(Data excerpts)
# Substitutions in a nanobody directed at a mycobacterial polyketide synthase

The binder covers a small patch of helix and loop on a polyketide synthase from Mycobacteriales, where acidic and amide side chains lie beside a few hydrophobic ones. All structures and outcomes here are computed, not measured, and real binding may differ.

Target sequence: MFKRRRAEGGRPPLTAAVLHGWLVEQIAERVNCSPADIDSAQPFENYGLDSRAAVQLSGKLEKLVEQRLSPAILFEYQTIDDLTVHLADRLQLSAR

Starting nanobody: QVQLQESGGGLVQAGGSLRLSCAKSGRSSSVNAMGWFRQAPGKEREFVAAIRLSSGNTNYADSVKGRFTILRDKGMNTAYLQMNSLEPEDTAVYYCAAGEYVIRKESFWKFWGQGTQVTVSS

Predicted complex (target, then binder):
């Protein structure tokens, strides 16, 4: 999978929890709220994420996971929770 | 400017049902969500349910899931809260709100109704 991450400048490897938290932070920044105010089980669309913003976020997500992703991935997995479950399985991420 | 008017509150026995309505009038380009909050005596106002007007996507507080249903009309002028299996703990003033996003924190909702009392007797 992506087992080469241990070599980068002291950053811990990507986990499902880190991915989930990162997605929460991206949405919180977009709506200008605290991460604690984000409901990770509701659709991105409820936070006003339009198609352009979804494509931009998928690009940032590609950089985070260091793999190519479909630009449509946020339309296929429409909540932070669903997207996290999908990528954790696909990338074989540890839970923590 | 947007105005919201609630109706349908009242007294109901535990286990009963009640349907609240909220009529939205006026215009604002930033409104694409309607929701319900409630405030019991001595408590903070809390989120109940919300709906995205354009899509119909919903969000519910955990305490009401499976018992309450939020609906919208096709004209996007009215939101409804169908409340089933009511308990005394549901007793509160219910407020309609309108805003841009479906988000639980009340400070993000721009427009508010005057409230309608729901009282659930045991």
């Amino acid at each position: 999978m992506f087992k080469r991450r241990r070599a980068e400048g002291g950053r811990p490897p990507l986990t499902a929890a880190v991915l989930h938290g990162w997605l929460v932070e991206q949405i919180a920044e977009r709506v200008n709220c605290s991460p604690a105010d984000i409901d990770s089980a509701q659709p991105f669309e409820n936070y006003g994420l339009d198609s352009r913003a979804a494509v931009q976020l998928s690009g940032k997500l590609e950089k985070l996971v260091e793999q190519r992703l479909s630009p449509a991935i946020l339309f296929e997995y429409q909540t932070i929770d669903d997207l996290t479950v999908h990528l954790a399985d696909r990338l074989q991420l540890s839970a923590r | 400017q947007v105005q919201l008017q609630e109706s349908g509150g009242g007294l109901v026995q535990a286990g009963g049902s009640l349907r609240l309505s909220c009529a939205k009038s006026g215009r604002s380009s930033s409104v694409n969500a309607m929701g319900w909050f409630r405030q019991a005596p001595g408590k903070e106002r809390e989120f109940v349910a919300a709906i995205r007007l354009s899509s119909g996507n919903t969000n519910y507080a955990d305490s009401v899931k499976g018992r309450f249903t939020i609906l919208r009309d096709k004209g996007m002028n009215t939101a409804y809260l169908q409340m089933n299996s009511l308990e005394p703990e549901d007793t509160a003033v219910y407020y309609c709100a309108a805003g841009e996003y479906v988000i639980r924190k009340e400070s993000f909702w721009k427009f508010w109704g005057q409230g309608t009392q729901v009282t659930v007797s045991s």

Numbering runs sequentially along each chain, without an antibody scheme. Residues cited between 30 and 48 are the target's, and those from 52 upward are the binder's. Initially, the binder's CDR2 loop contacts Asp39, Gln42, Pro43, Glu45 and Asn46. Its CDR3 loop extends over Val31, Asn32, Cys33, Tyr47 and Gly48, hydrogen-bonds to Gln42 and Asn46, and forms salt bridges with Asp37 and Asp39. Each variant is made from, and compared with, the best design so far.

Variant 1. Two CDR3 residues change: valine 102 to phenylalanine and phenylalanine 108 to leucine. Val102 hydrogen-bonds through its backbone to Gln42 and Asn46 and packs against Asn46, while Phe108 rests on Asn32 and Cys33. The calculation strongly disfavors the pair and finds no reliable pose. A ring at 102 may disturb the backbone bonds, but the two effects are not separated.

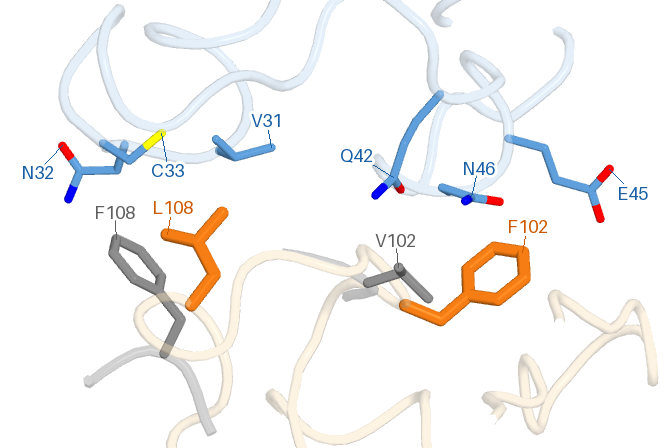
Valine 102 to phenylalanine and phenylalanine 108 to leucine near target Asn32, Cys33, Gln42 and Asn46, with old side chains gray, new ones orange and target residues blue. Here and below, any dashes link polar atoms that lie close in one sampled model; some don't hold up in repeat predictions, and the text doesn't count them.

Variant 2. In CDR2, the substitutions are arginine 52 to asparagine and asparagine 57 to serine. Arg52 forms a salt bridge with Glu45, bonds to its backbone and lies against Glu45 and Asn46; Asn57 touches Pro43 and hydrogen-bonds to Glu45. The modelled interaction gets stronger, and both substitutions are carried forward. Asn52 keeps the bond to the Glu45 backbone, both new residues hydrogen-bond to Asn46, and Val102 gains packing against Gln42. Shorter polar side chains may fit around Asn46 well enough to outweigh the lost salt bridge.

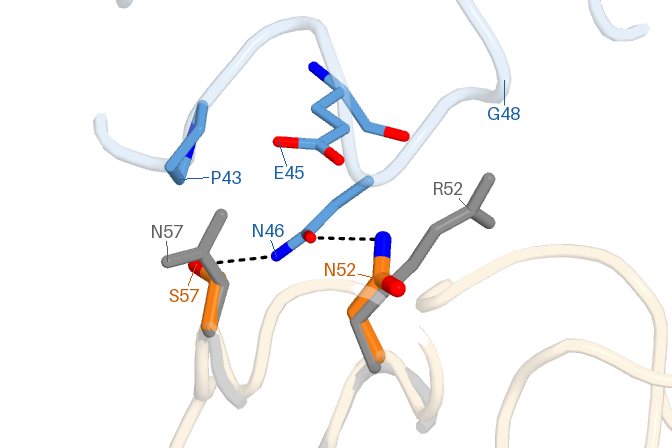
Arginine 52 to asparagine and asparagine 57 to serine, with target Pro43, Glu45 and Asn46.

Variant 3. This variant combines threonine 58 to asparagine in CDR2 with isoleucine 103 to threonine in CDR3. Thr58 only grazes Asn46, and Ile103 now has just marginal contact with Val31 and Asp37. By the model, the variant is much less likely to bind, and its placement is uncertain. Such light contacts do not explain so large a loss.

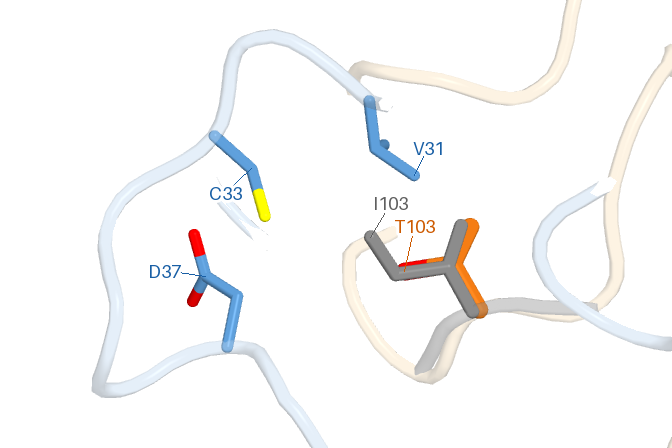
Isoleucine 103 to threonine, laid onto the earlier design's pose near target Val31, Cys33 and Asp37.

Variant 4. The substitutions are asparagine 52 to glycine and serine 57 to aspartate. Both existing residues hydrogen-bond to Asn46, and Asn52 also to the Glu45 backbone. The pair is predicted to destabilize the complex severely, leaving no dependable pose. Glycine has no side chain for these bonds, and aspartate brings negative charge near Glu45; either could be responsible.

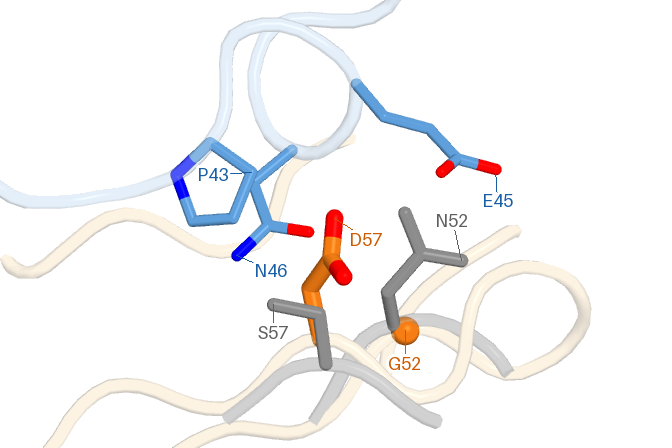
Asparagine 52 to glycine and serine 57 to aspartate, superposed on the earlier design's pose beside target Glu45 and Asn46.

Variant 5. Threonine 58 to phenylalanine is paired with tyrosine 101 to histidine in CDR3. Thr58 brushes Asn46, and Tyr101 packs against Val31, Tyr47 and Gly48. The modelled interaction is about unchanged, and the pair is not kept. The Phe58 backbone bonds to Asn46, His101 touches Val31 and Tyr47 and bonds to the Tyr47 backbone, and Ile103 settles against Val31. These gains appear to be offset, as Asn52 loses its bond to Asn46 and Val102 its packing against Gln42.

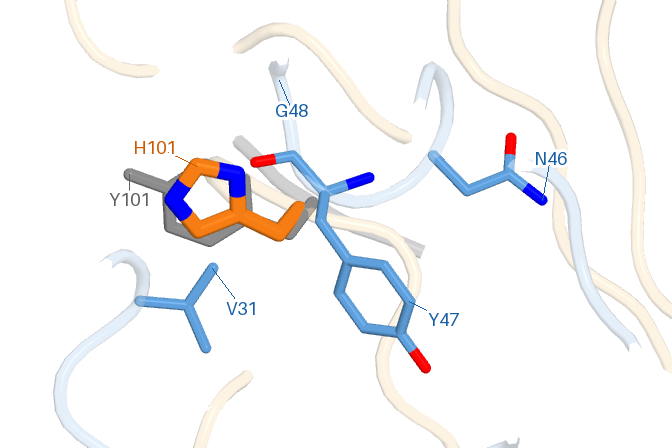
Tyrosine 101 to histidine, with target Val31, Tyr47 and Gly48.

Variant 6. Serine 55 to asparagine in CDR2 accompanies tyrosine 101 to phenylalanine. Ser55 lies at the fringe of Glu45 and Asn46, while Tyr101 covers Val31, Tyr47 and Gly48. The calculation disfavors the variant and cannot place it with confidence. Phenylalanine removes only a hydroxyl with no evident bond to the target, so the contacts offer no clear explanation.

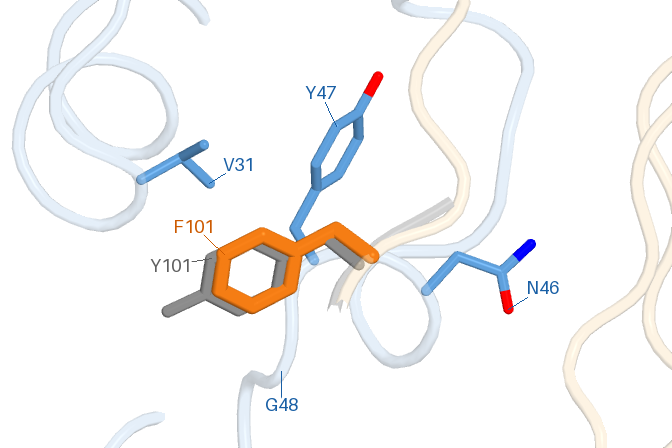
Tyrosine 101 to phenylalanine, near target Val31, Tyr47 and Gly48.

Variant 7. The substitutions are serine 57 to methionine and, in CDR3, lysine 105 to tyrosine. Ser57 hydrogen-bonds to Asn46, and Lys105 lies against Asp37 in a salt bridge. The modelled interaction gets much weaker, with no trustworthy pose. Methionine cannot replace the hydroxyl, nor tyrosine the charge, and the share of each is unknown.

■ Your instructions: Repeat each line of the records exactly, dropping the pictures.

■ Completed exercise:
# Substitutions in a nanobody directed at a mycobacterial polyketide synthase

The binder covers a small patch of helix and loop on a polyketide synthase from Mycobacteriales, where acidic and amide side chains lie beside a few hydrophobic ones. All structures and outcomes here are computed, not measured, and real binding may differ.

Target sequence: MFKRRRAEGGRPPLTAAVLHGWLVEQIAERVNCSPADIDSAQPFENYGLDSRAAVQLSGKLEKLVEQRLSPAILFEYQTIDDLTVHLADRLQLSAR

Starting nanobody: QVQLQESGGGLVQAGGSLRLSCAKSGRSSSVNAMGWFRQAPGKEREFVAAIRLSSGNTNYADSVKGRFTILRDKGMNTAYLQMNSLEPEDTAVYYCAAGEYVIRKESFWKFWGQGTQVTVSS

Predicted complex (target, then binder):
């Protein structure tokens, strides 16, 4: 999978929890709220994420996971929770 | 400017049902969500349910899931809260709100109704 991450400048490897938290932070920044105010089980669309913003976020997500992703991935997995479950399985991420 | 008017509150026995309505009038380009909050005596106002007007996507507080249903009309002028299996703990003033996003924190909702009392007797 992506087992080469241990070599980068002291950053811990990507986990499902880190991915989930990162997605929460991206949405919180977009709506200008605290991460604690984000409901990770509701659709991105409820936070006003339009198609352009979804494509931009998928690009940032590609950089985070260091793999190519479909630009449509946020339309296929429409909540932070669903997207996290999908990528954790696909990338074989540890839970923590 | 947007105005919201609630109706349908009242007294109901535990286990009963009640349907609240909220009529939205006026215009604002930033409104694409309607929701319900409630405030019991001595408590903070809390989120109940919300709906995205354009899509119909919903969000519910955990305490009401499976018992309450939020609906919208096709004209996007009215939101409804169908409340089933009511308990005394549901007793509160219910407020309609309108805003841009479906988000639980009340400070993000721009427009508010005057409230309608729901009282659930045991």
């Amino acid at each position: 999978m992506f087992k080469r991450r241990r070599a980068e400048g002291g950053r811990p490897p990507l986990t499902a929890a880190v991915l989930h938290g990162w997605l929460v932070e991206q949405i919180a920044e977009r709506v200008n709220c605290s991460p604690a105010d984000i409901d990770s089980a509701q659709p991105f669309e409820n936070y006003g994420l339009d198609s352009r913003a979804a494509v931009q976020l998928s690009g940032k997500l590609e950089k985070l996971v260091e793999q190519r992703l479909s630009p449509a991935i946020l339309f296929e997995y429409q909540t932070i929770d669903d997207l996290t479950v999908h990528l954790a399985d696909r990338l074989q991420l540890s839970a923590r | 400017q947007v105005q919201l008017q609630e109706s349908g509150g009242g007294l109901v026995q535990a286990g009963g049902s009640l349907r609240l309505s909220c009529a939205k009038s006026g215009r604002s380009s930033s409104v694409n969500a309607m929701g319900w909050f409630r405030q019991a005596p001595g408590k903070e106002r809390e989120f109940v349910a919300a709906i995205r007007l354009s899509s119909g996507n919903t969000n519910y507080a955990d305490s009401v899931k499976g018992r309450f249903t939020i609906l919208r009309d096709k004209g996007m002028n009215t939101a409804y809260l169908q409340m089933n299996s009511l308990e005394p703990e549901d007793t509160a003033v219910y407020y309609c709100a309108a805003g841009e996003y479906v988000i639980r924190k009340e400070s993000f909702w721009k427009f508010w109704g005057q409230g309608t009392q729901v009282t659930v007797s045991s």

Numbering runs sequentially along each chain, without an antibody scheme. Residues cited between 30 and 48 are the target's, and those from 52 upward are the binder's. Initially, the binder's CDR2 loop contacts Asp39, Gln42, Pro43, Glu45 and Asn46. Its CDR3 loop extends over Val31, Asn32, Cys33, Tyr47 and Gly48, hydrogen-bonds to Gln42 and Asn46, and forms salt bridges with Asp37 and Asp39. Each variant is made from, and compared with, the best design so far.

Variant 1. Two CDR3 residues change: valine 102 to phenylalanine and phenylalanine 108 to leucine. Val102 hydrogen-bonds through its backbone to Gln42 and Asn46 and packs against Asn46, while Phe108 rests on Asn32 and Cys33. The calculation strongly disfavors the pair and finds no reliable pose. A ring at 102 may disturb the backbone bonds, but the two effects are not separated.

Valine 102 to phenylalanine and phenylalanine 108 to leucine near target Asn32, Cys33, Gln42 and Asn46, with old side chains gray, new ones orange and target residues blue. Here and below, any dashes link polar atoms that lie close in one sampled model; some don't hold up in repeat predictions, and the text doesn't count them.

Variant 2. In CDR2, the substitutions are arginine 52 to asparagine and asparagine 57 to serine. Arg52 forms a salt bridge with Glu45, bonds to its backbone and lies against Glu45 and Asn46; Asn57 touches Pro43 and hydrogen-bonds to Glu45. The modelled interaction gets stronger, and both substitutions are carried forward. Asn52 keeps the bond to the Glu45 backbone, both new residues hydrogen-bond to Asn46, and Val102 gains packing against Gln42. Shorter polar side chains may fit around Asn46 well enough to outweigh the lost salt bridge.

Arginine 52 to asparagine and asparagine 57 to serine, with target Pro43, Glu45 and Asn46.

Variant 3. This variant combines threonine 58 to asparagine in CDR2 with isoleucine 103 to threonine in CDR3. Thr58 only grazes Asn46, and Ile103 now has just marginal contact with Val31 and Asp37. By the model, the variant is much less likely to bind, and its placement is uncertain. Such light contacts do not explain so large a loss.

Isoleucine 103 to threonine, laid onto the earlier design's pose near target Val31, Cys33 and Asp37.

Variant 4. The substitutions are asparagine 52 to glycine and serine 57 to aspartate. Both existing residues hydrogen-bond to Asn46, and Asn52 also to the Glu45 backbone. The pair is predicted to destabilize the complex severely, leaving no dependable pose. Glycine has no side chain for these bonds, and aspartate brings negative charge near Glu45; either could be responsible.

Asparagine 52 to glycine and serine 57 to aspartate, superposed on the earlier design's pose beside target Glu45 and Asn46.

Variant 5. Threonine 58 to phenylalanine is paired with tyrosine 101 to histidine in CDR3. Thr58 brushes Asn46, and Tyr101 packs against Val31, Tyr47 and Gly48. The modelled interaction is about unchanged, and the pair is not kept. The Phe58 backbone bonds to Asn46, His101 touches Val31 and Tyr47 and bonds to the Tyr47 backbone, and Ile103 settles against Val31. These gains appear to be offset, as Asn52 loses its bond to Asn46 and Val102 its packing against Gln42.

Tyrosine 101 to histidine, with target Val31, Tyr47 and Gly48.

Variant 6. Serine 55 to asparagine in CDR2 accompanies tyrosine 101 to phenylalanine. Ser55 lies at the fringe of Glu45 and Asn46, while Tyr101 covers Val31, Tyr47 and Gly48. The calculation disfavors the variant and cannot place it with confidence. Phenylalanine removes only a hydroxyl with no evident bond to the target, so the contacts offer no clear explanation.

Tyrosine 101 to phenylalanine, near target Val31, Tyr47 and Gly48.

Variant 7. The substitutions are serine 57 to methionine and, in CDR3, lysine 105 to tyrosine. Ser57 hydrogen-bonds to Asn46, and Lys105 lies against Asp37 in a salt bridge. The modelled interaction gets much weaker, with no trustworthy pose. Methionine cannot replace the hydroxyl, nor tyrosine the charge, and the share of each is unknown.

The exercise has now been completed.